Beware of taking medication and relying on medical attention, you will be better off just becoming stronger yourself (I know that sounds difficult, but focus and it will happen). Also don't turn to drink. Do things that rebuild your confidence so that you look strong in your daughter's eyes (start exercising, lose weight if you need to, get your finances in order, pursue some interests ...).
Many thanks for your kind words and advice. I've a flat sorted and will be moving this weekend, not exactly looking forward to it but it has to happen. Just like you I've had plenty of dark days and it is my daughter that keeps me going. Focusing on getting better is proving very hard at the moment, I'm so anxious about everything that is going on but I do try, just hoping once I get past these events that things become a little easier in some ways although I know that there will be new challenges to then face. I'm going to try and deal with each day as it comes.
Once again a big thank you...
Feeling pretty rubbish this morning, stomach playing up and no real appetite.

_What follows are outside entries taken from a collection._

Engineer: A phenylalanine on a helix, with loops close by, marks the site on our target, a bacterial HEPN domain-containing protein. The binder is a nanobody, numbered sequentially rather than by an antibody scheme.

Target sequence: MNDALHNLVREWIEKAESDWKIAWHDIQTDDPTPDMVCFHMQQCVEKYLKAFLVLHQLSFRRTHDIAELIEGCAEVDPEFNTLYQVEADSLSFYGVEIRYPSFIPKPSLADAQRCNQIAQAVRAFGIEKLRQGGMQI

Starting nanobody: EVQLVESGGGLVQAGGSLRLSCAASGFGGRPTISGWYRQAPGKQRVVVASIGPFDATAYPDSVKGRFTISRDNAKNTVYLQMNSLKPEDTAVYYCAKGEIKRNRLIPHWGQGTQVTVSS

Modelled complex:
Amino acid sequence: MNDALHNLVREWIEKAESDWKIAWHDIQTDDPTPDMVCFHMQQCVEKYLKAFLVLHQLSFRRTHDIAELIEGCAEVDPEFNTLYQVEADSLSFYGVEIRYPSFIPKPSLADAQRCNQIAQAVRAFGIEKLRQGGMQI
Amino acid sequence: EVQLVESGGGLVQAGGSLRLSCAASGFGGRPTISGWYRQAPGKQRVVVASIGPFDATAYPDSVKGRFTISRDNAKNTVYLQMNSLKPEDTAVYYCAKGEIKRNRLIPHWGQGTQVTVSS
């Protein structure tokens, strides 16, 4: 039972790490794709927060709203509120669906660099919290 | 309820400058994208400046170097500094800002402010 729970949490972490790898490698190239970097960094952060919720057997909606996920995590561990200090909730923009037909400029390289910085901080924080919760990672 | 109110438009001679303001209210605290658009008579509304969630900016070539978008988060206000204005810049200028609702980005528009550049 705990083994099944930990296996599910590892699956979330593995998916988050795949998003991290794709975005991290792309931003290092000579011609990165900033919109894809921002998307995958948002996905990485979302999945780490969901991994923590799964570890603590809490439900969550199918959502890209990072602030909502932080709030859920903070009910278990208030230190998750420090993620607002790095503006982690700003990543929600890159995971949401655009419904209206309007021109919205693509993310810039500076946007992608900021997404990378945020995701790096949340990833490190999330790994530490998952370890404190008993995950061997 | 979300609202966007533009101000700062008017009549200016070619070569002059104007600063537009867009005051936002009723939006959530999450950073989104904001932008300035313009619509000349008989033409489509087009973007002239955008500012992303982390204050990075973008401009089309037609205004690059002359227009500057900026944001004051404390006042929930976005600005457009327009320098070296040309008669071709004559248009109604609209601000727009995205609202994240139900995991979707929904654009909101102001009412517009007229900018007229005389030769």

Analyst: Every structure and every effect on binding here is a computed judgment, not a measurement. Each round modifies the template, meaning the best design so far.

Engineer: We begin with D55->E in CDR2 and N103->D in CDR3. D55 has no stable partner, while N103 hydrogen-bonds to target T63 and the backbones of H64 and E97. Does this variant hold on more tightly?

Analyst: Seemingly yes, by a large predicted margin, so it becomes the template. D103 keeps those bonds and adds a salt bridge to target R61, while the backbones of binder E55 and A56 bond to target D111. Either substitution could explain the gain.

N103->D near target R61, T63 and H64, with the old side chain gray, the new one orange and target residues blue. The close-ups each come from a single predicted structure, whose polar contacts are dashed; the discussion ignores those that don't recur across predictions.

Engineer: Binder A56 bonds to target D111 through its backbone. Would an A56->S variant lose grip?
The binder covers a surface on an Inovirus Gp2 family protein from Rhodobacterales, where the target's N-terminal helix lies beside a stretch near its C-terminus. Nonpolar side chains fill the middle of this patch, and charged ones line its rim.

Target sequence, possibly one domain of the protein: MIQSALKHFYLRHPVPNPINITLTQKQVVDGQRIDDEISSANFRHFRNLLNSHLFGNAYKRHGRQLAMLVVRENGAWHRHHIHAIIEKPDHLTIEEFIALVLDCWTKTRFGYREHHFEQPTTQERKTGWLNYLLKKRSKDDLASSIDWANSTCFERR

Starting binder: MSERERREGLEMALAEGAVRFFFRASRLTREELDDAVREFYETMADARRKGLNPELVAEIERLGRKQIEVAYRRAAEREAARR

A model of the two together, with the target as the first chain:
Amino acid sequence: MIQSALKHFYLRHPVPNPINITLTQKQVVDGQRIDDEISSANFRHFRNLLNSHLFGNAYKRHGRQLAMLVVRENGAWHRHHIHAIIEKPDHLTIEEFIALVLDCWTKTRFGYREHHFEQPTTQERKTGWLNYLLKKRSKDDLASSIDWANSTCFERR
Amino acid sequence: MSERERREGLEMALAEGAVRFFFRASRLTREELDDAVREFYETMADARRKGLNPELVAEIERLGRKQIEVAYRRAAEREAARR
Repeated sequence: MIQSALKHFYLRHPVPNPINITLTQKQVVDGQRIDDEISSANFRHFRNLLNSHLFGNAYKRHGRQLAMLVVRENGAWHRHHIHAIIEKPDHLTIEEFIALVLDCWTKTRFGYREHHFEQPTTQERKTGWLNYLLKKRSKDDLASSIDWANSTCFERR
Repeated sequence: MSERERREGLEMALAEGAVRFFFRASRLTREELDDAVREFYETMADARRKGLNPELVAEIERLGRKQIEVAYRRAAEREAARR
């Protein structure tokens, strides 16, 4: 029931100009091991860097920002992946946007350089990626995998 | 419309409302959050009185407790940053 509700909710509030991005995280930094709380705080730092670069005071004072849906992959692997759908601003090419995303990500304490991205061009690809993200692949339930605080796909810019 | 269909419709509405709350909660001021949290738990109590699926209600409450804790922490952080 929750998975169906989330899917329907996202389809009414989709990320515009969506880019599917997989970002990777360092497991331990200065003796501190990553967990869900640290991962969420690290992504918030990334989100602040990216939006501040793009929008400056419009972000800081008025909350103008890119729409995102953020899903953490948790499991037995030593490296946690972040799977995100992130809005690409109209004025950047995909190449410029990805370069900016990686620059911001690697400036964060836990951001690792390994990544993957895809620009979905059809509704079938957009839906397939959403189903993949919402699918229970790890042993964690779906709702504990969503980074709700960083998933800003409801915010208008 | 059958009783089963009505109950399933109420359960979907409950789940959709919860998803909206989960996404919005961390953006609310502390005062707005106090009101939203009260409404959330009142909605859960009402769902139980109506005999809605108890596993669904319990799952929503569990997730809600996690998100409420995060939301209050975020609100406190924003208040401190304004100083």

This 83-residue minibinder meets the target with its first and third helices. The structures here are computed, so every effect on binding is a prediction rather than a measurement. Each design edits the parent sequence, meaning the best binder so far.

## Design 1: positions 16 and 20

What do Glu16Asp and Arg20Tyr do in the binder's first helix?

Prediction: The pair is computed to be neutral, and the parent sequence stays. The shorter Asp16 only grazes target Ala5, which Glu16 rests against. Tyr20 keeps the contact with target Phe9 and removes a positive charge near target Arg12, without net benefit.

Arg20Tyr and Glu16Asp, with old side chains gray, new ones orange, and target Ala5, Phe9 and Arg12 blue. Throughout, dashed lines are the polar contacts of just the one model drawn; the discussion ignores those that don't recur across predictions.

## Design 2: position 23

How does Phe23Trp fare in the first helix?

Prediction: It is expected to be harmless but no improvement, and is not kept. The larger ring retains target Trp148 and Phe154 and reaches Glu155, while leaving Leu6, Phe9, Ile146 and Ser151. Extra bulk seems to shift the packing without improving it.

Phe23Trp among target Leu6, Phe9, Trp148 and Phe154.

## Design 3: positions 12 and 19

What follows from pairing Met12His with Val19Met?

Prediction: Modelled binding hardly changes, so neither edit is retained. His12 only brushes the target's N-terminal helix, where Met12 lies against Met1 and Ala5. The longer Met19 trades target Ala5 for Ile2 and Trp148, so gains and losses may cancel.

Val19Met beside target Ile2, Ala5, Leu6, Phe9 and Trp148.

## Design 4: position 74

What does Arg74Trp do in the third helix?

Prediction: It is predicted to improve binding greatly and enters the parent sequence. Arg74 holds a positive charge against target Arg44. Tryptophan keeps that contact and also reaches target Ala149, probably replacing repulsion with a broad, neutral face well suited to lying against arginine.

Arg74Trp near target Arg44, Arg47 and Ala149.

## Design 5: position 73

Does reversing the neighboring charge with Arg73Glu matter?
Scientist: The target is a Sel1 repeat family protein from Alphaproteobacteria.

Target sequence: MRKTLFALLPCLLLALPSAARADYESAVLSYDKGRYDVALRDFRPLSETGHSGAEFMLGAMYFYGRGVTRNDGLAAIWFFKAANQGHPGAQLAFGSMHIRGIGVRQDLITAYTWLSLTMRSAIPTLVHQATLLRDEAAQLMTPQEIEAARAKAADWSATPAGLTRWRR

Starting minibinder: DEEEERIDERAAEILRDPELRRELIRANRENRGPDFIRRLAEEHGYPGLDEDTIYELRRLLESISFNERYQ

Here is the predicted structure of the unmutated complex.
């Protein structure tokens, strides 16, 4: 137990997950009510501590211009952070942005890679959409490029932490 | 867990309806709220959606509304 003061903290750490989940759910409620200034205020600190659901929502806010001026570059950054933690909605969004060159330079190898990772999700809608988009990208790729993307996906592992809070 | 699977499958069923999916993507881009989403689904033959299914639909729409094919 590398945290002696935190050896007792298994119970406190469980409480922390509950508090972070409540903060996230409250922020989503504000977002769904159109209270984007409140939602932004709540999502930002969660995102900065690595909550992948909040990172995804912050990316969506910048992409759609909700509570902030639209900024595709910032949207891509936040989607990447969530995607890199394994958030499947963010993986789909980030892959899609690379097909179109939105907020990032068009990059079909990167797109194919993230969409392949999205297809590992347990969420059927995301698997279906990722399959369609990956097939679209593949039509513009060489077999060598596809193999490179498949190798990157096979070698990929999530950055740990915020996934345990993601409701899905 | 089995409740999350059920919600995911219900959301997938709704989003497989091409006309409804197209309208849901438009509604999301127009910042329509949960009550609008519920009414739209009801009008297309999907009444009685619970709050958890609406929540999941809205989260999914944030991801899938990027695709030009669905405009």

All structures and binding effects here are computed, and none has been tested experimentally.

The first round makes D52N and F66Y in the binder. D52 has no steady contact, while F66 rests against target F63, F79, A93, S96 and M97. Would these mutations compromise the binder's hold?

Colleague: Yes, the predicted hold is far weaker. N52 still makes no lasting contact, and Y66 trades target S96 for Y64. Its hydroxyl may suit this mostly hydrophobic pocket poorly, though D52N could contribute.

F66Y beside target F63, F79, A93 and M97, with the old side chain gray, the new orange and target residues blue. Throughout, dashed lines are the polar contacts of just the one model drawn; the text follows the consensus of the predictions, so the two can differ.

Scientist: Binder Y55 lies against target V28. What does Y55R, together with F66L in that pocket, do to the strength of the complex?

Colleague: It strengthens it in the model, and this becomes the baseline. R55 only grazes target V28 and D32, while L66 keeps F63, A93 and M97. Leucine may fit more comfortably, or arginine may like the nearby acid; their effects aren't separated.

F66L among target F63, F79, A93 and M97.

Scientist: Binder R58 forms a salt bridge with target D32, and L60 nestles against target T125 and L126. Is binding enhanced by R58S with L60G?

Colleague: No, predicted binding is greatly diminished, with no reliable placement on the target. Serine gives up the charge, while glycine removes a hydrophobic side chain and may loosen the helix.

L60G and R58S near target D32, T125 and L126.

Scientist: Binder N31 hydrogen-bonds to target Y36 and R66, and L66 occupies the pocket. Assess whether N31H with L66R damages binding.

This is the kind of thing that makes it all so hard. I'm trying to think positive but still the anxiety and physical symptoms prevail.
Othen you suggested focusing, but what on, I'm trying to mentally prepare myself for what lies ahead and constantly thinking it could be worse etc... But every day my stomach reacts and kinda stops me in my tracks. It does improve somewhat as the day goes on but only a little, although my head feels better and clearer later on.
Don't worry, everyone in your position goes through similar feelings of emptiness and anxiety. Focus on what is good for your daughter, it will be some years until she is an adult and she will need you until then at least. Do some positive things to make it so you can enjoy a life with her (get your flat sorted out so she can come and stay frequently for example).
Been out for a huge walk today, feel a little better for it but my back and hips say otherwise. Trying to be more focused and positive. Did sort a TV today and will try and sort a PlayStation for when my daughter stays, we both like playing the Lego type games. Really appreciate the support being offered here it really does help knowing I'm not alone. Feeling less anxious at the moment but stomach still feels weird.
That is better: get a PlayStation for your daughter, PS3 can be picked up for very little these days (my son still uses his PS3, although I was going to get him a PS4 at Easter). Similarly TVs are really inexpensive, so you can do a couple of things that are really positive and don't cost much at all.
Going for a good walk is an excellent idea, I don't know whether you could keep a dog, but there have been times when having a dog to look after every day has been something else to keep me going.
Hi Othen, unfortunately I can't have pets in the flat, nice idea though. Found a PS3 for £70 so happy to pay that. I paid for a tv today then got home and realised it doesn't have hd freeview, for £30 more I could get one with hd freeview, seems worth it to me. Problem is getting currys to change the tv for me, it's going to be a right faff. Still it gives me something else to think about I guess....
Another big walk in store tomorrow I think to sort it.